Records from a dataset
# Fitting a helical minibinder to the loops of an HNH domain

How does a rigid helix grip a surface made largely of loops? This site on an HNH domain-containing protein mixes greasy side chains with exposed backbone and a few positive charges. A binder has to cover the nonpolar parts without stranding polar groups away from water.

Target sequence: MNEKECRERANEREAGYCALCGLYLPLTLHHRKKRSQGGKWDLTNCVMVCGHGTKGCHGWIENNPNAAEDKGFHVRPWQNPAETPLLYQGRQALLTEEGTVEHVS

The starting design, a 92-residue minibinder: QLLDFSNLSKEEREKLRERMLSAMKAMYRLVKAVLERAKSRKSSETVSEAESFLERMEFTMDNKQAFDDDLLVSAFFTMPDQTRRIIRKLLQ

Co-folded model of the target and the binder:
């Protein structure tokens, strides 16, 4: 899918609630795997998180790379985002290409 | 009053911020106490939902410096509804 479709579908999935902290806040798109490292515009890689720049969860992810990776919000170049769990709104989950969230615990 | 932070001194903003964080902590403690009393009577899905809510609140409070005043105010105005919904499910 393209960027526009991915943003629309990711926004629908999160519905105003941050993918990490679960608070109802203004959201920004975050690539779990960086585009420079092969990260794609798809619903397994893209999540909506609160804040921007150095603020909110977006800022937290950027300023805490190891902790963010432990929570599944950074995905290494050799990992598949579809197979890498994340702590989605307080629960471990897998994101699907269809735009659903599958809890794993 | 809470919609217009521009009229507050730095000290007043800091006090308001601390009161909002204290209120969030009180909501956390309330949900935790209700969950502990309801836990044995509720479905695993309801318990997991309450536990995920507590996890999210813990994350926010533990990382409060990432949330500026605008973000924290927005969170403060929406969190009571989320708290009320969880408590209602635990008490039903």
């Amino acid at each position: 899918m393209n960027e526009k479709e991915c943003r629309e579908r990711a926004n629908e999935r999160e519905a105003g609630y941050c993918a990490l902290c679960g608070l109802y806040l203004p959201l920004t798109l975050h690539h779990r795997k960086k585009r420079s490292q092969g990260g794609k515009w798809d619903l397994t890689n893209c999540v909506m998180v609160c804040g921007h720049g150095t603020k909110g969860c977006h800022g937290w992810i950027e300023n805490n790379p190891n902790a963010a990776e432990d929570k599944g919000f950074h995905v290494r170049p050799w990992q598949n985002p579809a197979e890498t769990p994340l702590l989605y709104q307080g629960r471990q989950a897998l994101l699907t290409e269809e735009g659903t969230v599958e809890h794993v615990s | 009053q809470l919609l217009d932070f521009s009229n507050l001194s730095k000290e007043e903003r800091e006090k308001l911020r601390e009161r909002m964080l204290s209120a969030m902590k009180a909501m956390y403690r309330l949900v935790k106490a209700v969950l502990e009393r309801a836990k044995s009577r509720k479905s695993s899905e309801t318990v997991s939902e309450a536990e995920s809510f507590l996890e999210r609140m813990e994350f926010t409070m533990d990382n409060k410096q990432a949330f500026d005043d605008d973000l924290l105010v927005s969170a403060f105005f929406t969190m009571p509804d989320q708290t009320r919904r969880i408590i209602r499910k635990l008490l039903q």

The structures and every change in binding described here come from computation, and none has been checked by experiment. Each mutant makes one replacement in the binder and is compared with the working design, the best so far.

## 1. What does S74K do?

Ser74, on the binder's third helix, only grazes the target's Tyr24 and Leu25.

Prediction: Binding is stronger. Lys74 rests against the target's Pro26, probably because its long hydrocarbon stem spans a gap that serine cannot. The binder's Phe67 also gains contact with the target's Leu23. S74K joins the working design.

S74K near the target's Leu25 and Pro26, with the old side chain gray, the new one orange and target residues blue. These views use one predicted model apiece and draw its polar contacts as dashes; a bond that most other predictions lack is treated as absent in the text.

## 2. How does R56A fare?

Prompt: Your answer must be the lines from the one that contains "## 1. What does S74K do?" through the last line of the entries above, copied exactly, with no other lines.

Final answer:
## 1. What does S74K do?

Ser74, on the binder's third helix, only grazes the target's Tyr24 and Leu25.

Prediction: Binding is stronger. Lys74 rests against the target's Pro26, probably because its long hydrocarbon stem spans a gap that serine cannot. The binder's Phe67 also gains contact with the target's Leu23. S74K joins the working design.

S74K near the target's Leu25 and Pro26, with the old side chain gray, the new one orange and target residues blue. These views use one predicted model apiece and draw its polar contacts as dashes; a bond that most other predictions lack is treated as absent in the text.

## 2. How does R56A fare?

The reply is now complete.